In Summe führen diese sich durch den politökonomischen Rahmen ergebende Entwicklungen dazu, dass die Gewerkschaften und Arbeiterkammern zwar den Umbau der Energieerzeugung in Österreich positiv sehen und ihn auch unterstützen, sie die politische Ausgestaltung des Restrukturierungsprozesses jedoch als kritisch erachten. Aus diesem Grund versuchen sie, den Prozess der Neustrukturierung strategisch und konzeptionell zu begleiten und jene Rahmenbedingungen herzustellen, die einen fairen und sozialverträglichen Umbau ermöglichen.
Erste Schritte hin zu einer sozial-ökologischen Energieversorgung
Im Gegensatz zu dem von Umwelt-NGOs oder den Interessenvertretern der Erneuerbaren Energiebranche noch immer oft vorgebrachten Vorurteil, Gewerkschaften wären Förderer fossiler Energieträger, zeigt sich in jüngster Vergangenheit ein anderes Bild. Das Thema erneuerbare Energien und Klimapolitik wurde auch in den österreichischen ArbeitnehmerInnenvertretungen aufgegriffen. Ihr zentrales Argument ist jedoch, dass die Transformation der Energieproduktion nicht nur ökologisch, sondern auch sozial verträglich gestaltet werden muss. Aus diesem Grund engagieren sich sie zusehends und insbesondere in der Energieerzeugung für eine Gestaltung dieses Prozesses.

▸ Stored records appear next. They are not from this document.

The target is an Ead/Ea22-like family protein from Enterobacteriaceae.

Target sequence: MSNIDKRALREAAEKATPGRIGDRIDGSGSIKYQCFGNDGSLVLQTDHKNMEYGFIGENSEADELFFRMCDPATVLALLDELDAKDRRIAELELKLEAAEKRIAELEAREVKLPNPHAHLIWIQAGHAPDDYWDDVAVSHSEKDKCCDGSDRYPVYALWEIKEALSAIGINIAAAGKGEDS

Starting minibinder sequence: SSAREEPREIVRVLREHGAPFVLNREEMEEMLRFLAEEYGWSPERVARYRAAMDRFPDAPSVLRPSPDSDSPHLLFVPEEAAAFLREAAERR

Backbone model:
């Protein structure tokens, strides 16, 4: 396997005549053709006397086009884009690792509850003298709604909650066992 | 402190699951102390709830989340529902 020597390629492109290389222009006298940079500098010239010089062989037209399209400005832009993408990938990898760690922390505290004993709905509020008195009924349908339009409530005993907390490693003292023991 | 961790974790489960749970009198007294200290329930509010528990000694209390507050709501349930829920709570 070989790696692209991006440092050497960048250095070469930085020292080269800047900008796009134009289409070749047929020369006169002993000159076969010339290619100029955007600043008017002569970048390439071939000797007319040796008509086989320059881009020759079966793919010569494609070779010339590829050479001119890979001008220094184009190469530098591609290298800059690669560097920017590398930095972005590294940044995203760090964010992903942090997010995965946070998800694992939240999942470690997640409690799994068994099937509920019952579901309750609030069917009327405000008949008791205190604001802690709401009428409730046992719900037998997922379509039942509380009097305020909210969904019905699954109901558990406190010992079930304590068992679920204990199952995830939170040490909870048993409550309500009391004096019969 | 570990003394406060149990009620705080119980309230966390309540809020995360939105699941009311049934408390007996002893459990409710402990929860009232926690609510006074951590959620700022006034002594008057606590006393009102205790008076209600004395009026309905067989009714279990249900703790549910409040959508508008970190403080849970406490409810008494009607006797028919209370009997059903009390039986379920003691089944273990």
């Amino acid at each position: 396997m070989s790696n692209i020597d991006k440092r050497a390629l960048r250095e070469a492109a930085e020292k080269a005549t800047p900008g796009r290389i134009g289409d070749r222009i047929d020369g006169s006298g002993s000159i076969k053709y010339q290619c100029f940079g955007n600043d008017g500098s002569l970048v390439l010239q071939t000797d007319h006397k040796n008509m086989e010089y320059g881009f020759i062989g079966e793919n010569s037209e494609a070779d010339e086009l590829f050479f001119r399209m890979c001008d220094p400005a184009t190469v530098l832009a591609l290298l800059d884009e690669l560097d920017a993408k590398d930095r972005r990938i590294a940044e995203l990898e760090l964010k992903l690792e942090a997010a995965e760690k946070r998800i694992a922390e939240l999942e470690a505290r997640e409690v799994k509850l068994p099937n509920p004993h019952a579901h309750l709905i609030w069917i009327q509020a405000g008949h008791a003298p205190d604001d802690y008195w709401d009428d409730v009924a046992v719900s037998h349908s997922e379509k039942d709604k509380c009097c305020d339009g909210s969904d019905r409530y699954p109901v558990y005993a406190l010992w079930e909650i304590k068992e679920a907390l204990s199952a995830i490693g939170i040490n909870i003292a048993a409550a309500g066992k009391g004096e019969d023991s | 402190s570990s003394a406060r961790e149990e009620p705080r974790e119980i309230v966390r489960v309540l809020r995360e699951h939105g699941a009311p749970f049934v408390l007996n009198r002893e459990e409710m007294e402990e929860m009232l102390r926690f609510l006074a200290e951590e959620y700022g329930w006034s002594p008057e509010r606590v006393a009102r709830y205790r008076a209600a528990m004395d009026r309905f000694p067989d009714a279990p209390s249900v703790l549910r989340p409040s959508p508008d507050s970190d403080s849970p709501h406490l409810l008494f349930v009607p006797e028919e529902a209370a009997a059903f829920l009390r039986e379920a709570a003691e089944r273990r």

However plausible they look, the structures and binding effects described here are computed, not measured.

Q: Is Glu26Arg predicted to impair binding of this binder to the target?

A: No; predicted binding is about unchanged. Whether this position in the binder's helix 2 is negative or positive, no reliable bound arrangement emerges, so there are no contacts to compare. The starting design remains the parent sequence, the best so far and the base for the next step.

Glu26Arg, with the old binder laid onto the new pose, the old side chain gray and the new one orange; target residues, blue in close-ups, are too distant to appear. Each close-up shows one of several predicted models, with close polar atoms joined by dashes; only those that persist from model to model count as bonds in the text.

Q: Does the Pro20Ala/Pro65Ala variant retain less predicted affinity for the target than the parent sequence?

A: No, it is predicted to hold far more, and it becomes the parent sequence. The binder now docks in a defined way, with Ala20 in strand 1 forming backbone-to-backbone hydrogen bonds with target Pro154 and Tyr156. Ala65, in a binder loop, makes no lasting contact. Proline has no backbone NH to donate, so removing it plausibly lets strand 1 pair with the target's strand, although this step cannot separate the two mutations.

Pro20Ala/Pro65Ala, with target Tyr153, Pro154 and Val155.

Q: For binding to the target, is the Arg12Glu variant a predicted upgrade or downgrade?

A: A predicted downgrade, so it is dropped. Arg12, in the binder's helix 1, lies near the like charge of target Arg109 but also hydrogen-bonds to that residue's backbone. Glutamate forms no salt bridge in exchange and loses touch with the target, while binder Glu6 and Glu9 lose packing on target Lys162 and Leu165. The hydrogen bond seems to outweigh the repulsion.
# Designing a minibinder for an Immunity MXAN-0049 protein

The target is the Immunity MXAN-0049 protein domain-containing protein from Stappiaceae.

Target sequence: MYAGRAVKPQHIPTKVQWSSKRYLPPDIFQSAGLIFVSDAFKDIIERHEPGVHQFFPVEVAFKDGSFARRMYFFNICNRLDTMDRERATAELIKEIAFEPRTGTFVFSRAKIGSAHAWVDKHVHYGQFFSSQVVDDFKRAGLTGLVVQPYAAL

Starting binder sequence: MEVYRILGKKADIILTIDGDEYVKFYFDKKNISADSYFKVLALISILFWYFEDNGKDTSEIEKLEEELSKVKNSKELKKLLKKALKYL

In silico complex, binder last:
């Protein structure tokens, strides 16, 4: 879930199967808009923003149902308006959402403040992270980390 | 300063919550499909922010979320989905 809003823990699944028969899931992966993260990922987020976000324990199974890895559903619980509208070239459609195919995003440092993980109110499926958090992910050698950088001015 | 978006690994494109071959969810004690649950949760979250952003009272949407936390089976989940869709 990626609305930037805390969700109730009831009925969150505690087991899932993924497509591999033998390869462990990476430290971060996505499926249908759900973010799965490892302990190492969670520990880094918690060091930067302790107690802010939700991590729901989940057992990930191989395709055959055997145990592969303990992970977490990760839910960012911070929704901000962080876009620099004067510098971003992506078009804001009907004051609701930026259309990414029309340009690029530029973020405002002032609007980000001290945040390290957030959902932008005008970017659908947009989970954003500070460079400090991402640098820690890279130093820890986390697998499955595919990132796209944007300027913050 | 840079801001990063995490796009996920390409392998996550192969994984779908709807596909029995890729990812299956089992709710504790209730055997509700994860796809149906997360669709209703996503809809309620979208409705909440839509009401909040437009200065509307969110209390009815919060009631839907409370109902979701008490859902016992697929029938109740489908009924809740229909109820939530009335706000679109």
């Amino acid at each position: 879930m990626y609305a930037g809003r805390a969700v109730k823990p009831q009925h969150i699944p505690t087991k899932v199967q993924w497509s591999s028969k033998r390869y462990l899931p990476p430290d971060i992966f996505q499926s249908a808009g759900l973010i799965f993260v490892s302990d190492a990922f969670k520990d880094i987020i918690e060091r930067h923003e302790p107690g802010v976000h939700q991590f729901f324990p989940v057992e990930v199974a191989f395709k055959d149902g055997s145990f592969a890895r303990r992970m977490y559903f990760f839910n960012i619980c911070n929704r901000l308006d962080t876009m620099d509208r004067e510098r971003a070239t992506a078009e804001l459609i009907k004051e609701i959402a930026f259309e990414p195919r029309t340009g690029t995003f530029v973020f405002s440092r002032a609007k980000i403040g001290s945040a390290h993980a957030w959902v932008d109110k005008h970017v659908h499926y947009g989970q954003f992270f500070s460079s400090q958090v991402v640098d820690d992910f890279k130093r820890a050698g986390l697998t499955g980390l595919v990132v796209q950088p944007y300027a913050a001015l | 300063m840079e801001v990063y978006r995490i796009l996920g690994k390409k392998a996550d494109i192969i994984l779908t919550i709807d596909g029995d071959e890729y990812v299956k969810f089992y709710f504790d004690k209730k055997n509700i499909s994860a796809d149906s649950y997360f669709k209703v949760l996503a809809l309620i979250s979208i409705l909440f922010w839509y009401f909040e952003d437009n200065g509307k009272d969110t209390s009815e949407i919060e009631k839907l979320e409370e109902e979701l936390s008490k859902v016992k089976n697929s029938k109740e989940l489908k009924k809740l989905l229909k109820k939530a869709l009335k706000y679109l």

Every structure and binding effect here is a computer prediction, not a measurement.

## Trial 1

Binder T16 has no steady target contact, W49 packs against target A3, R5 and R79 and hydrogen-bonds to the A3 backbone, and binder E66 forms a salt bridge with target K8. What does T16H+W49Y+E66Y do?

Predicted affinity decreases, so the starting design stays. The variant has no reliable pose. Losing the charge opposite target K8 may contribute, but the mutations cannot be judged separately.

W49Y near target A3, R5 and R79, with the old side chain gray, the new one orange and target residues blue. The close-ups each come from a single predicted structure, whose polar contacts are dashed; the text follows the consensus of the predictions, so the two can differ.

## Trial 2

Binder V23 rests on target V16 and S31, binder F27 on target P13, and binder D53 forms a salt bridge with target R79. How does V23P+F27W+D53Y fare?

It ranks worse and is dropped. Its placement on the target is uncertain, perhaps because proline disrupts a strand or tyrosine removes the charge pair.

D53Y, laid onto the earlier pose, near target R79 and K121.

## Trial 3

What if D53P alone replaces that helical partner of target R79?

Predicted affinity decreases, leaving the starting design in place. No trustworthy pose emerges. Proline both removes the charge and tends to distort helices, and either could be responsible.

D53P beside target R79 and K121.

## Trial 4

Energie als gesellschaftliches Gut
Besondere Bedeutung sprechen sie dabei, neben dem Erhalt von Arbeitsplätzen und der Qualität der Beschäftigung, der Entwicklung eines neuen Verständnisses von Energie als zentrales gesellschaftliches Gut zu. Obwohl die soziale Dimension überwiegt, sind hierbei erste Ansätze der Verknüpfung sozialer und ökologischer Aspekte zu erkennen. Demokratische Kontrolle, öffentliche Investitionen und öffentliches Eigentum sollen eine gerechte Kostenverteilung des Umbaus der Energiewirtschaft auf erneuerbare Energieträger ermöglichen und Versorgungssicherheit durch die Förderung von Systemverantwortung bei allen betroffenen Akteuren stärken. Aus einer solchen Perspektive eröffnen sich für die österreichischen ArbeitnehmerInnenvertretungen neue Spielräume und Wege hin zu einem demokratisch kontrollierten Energiesystem, welches ökologischen Anforderungen und einer sozial gerechten Versorgung mit Energiedienstleistungen entspricht.
Erste Ansätze in Richtung einer solchen thematischen Verschränkung sozialer und ökologischer Fragen äußern sich bereits in ihren Strategien und Positionen. Auch wenn diese Verschränkung nur implizit vorherrscht und noch nicht von den ArbeitnehmerInnenvertretungen selbst aktiv kommuniziert wird, bietet sie das Potenzial für eine zukünftige sozial-ökologische Neupositionierung der ArbeitnehmerInnenvetretung als wichtige Player im anstehenden Transformationsprozess.